- Country of origin: United States
- Original language: English

Production
- Production locations: CNN Time Warner Center Studios, New York
- Camera setup: Multi-camera
- Running time: 60 minutes
- Production company: 3 Arts Entertainment

Original release
- Network: CNN
- Release: October 25, 2008 – March 28, 2009

= D. L. Hughley Breaks the News =

American news show

D. L. Hughley Breaks the News is an American news show that aired on CNN from October 25, 2008 to March 2009, hosted and head written by comedian D. L. Hughley. On March 9, 2009, CNN announced that Hughley would be ending the show due to a desire to work in Los Angeles and be closer to his family. He plans to continue his work with CNN as a Los Angeles–based contributor for the network.

On the show's finale, Hughley did a report about the legalization of marijuana. He took the show into a medical marijuana dispensary to get his doctor's prescription refilled for chronic back pain, but CNN censored that portion of the segment.
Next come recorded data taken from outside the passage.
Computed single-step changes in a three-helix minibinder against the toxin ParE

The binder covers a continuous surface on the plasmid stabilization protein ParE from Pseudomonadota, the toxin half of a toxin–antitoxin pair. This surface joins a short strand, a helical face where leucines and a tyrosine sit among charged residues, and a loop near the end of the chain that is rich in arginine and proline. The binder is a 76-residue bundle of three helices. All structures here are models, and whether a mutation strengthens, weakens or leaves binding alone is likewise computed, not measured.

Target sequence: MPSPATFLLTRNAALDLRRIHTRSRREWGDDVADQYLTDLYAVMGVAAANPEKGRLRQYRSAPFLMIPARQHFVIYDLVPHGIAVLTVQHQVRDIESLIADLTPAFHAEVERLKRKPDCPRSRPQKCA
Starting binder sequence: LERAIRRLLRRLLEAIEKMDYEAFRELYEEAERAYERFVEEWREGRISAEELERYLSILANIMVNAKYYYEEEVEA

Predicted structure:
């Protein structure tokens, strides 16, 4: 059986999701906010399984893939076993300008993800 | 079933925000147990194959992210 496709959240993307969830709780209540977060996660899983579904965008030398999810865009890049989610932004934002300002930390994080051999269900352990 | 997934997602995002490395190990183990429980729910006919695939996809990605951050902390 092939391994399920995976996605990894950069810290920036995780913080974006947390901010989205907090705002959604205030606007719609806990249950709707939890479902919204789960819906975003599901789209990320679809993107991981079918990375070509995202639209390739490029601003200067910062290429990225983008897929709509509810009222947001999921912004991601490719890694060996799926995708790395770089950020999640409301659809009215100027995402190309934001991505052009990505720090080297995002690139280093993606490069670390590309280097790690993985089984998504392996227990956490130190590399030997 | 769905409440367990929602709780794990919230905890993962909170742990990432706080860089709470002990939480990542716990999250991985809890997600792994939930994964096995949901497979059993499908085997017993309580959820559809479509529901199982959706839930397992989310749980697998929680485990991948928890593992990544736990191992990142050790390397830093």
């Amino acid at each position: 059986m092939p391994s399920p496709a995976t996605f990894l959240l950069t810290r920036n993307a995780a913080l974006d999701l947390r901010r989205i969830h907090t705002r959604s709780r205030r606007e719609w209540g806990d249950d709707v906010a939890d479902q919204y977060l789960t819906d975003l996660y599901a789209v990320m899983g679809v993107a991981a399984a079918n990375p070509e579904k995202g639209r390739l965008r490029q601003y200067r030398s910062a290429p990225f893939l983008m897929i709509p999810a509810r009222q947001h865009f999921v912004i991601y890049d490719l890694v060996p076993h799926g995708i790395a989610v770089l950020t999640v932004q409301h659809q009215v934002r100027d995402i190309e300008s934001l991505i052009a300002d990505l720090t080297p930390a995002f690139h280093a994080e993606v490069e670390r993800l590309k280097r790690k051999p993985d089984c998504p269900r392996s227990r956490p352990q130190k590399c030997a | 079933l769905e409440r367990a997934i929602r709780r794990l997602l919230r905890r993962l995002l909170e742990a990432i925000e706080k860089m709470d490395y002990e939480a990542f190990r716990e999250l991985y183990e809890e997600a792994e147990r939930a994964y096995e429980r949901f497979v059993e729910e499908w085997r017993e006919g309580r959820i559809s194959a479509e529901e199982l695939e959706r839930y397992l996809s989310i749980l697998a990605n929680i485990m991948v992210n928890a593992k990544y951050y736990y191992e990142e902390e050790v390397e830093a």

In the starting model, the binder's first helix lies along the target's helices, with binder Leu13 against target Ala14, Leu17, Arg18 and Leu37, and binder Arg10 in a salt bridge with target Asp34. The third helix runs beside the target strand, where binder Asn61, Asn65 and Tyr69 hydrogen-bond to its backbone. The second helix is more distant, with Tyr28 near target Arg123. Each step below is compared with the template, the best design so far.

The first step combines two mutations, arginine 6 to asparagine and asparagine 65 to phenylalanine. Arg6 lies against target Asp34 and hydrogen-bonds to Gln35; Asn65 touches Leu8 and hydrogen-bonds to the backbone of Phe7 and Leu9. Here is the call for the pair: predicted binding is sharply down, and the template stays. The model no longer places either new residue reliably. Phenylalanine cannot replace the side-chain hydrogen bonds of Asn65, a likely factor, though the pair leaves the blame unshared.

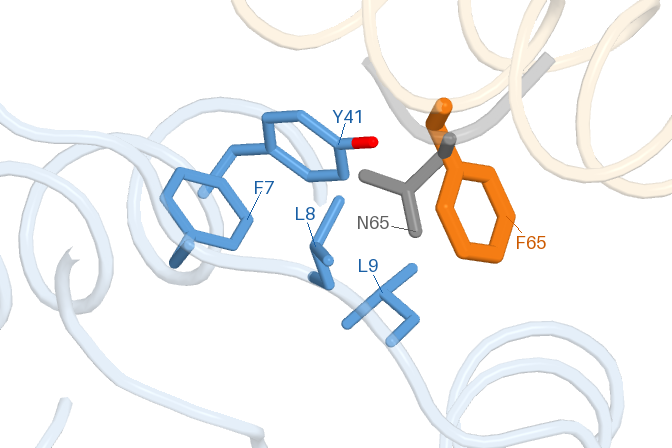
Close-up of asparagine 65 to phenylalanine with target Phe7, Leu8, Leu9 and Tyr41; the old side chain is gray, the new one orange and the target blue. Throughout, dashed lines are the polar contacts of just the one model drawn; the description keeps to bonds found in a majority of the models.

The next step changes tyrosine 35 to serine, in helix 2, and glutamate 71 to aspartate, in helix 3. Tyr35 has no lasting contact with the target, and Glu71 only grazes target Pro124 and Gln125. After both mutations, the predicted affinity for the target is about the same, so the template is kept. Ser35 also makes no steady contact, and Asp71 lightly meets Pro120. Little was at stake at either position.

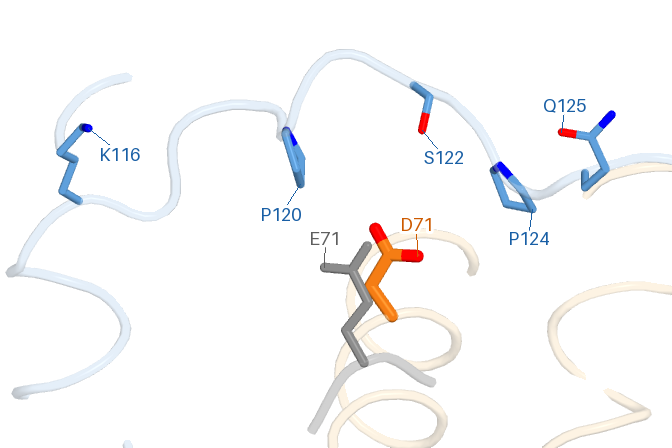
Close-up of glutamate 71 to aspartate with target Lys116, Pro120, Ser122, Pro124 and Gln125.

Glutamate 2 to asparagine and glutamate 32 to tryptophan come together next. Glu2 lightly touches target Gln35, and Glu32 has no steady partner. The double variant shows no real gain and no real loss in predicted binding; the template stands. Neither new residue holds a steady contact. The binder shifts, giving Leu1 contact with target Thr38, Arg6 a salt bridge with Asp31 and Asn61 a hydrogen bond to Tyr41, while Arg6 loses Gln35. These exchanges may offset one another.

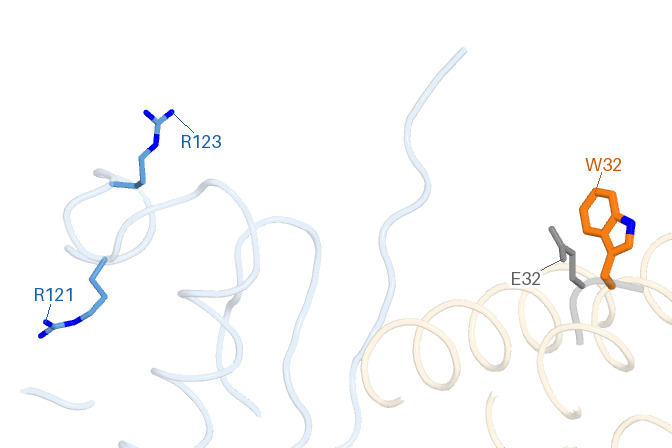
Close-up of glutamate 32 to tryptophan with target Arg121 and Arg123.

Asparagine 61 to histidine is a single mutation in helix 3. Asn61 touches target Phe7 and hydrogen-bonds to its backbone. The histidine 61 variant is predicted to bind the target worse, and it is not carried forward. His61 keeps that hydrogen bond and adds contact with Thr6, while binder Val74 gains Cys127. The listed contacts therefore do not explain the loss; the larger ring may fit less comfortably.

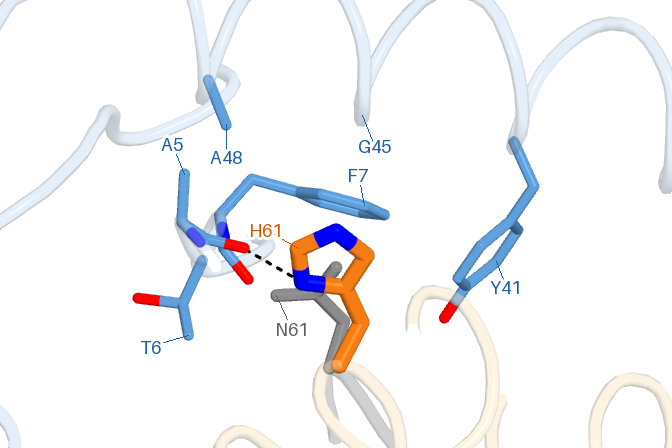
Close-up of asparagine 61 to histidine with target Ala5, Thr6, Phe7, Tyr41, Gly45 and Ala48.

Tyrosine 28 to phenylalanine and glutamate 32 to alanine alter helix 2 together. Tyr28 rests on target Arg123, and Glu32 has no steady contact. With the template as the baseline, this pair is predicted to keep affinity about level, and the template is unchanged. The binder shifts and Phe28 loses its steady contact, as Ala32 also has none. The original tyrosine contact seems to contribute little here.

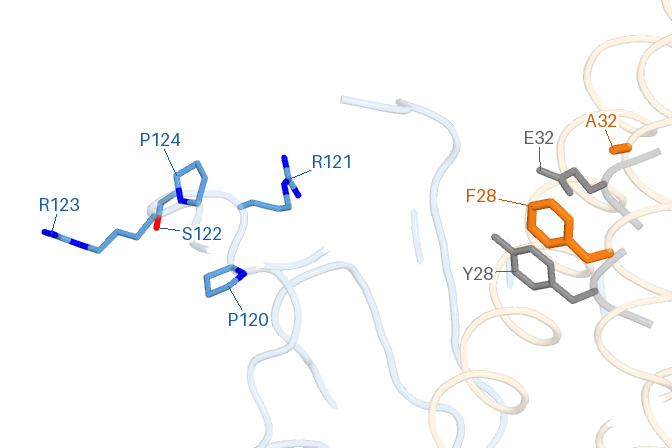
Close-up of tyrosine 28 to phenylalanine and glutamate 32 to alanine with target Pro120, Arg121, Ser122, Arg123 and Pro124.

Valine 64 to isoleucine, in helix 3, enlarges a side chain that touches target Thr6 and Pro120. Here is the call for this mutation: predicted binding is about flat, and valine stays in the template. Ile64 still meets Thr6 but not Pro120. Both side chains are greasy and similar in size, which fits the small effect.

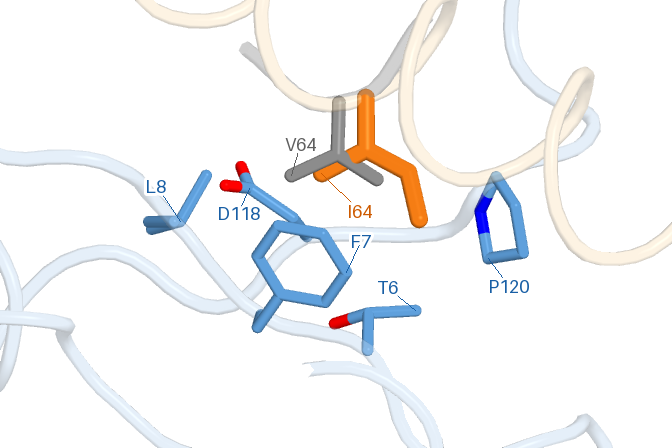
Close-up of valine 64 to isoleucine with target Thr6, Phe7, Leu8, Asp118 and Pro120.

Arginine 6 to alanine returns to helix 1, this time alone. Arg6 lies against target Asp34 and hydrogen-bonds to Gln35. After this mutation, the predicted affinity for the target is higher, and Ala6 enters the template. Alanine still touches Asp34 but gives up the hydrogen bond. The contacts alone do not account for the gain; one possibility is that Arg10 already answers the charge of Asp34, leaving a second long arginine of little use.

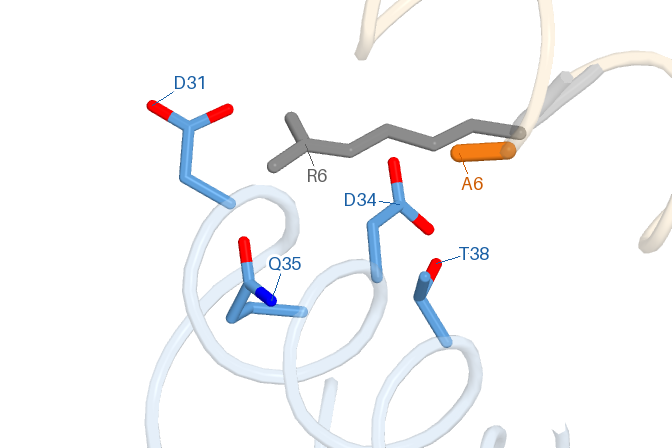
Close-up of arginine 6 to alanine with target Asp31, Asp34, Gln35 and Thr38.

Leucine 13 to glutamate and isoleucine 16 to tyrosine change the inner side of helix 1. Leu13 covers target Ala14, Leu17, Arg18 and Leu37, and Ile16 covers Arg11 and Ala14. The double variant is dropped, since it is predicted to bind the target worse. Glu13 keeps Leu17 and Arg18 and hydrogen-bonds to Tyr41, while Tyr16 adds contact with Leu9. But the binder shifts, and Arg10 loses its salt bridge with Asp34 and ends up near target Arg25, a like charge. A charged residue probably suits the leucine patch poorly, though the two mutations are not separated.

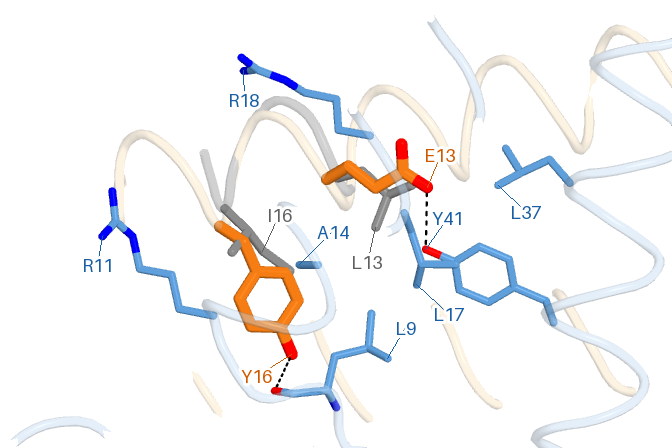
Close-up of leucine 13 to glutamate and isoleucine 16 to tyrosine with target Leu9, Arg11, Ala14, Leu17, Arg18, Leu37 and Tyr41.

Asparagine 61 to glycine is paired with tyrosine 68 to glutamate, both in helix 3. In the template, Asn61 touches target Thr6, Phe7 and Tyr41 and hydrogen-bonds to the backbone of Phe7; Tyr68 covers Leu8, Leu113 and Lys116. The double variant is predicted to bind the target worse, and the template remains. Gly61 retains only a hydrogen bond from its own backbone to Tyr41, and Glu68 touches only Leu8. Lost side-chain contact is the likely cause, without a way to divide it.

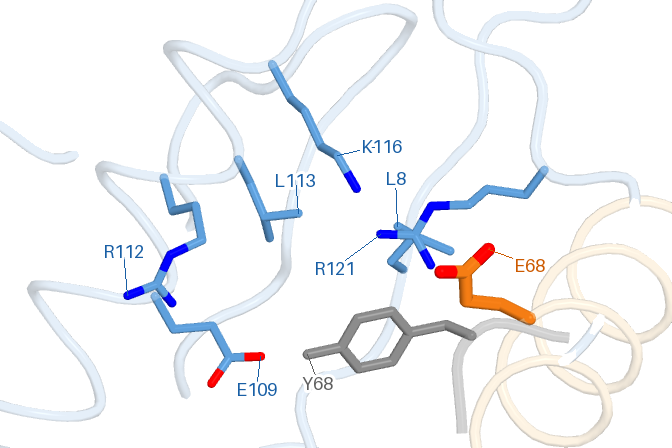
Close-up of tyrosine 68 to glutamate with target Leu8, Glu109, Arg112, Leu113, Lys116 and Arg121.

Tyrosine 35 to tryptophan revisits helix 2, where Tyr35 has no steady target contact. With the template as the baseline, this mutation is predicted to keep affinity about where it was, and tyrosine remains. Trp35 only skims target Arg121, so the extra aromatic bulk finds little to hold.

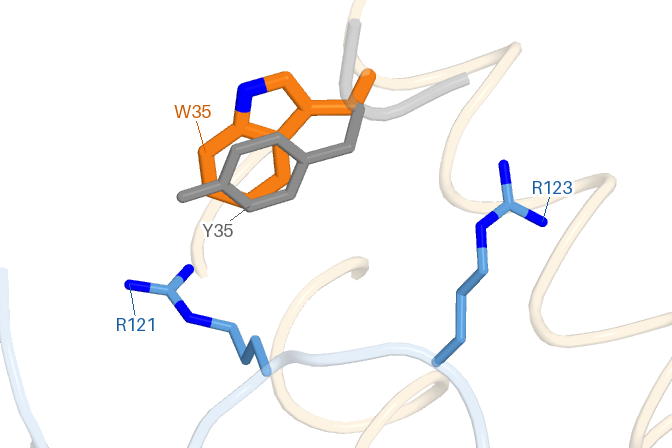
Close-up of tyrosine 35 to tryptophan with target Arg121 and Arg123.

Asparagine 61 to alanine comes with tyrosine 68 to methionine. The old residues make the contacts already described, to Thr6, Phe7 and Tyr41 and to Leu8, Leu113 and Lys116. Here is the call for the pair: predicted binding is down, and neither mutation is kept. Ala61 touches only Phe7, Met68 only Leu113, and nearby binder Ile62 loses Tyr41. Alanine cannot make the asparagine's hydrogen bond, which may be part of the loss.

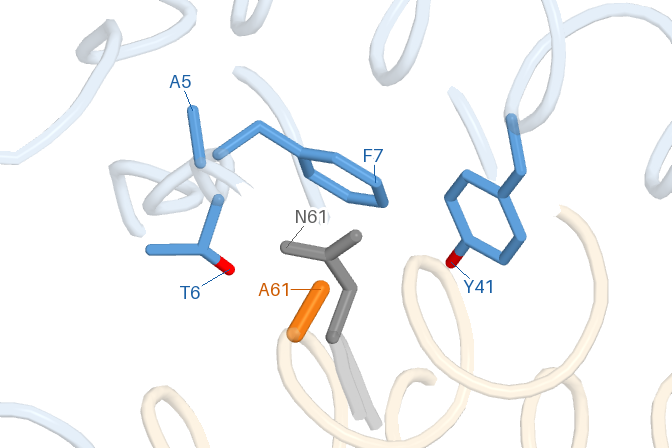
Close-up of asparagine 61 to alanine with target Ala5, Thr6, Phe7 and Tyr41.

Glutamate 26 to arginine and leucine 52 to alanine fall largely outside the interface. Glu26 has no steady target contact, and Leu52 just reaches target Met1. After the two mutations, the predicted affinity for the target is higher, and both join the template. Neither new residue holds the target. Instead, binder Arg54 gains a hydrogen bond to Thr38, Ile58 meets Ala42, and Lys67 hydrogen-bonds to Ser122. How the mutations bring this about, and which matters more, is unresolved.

==Nazi Germany comparison==
On his February 28, 2009 show, while discussing the Republican National Committee's attempts to gain popularity with the black community, Hughley expressed an opinion to RNC's Chairman Michael Steele and rapper Chuck D. Hughley observed, in reference to the majority whiteness of the attendants to the 2008 Republican National Convention, "The tenets of the Republican Party are amazing and they seem warm and welcome. But when I watch it be applied—like you didn't have to go much further than the Republican National Convention. ...It literally looked like Nazi Germany. It literally did. I make that point, not only are we not welcome—not only are we not welcome, but they don’t even care what we think. That seems to be the way I see..." Chairman Steele interrupted, "Well I'm here now, and you are right." Hughley's comparison was criticized by conservative commentator Andrew C. McCarthy, who called it a "slanderous claim". Steele also received criticism from conservatives for the same episode, both for expressing agreement with Hughley, and for a comment he made earlier on the show, dismissing radio host Rush Limbaugh as "an entertainer", and calling his radio show "incendiary" and "ugly". Conservative commentator Michelle Malkin wrote that Steele's comments "played right into the left's hands", while RNC member Ada Fisher, citing Steele's comments on the show, called on Steele to resign.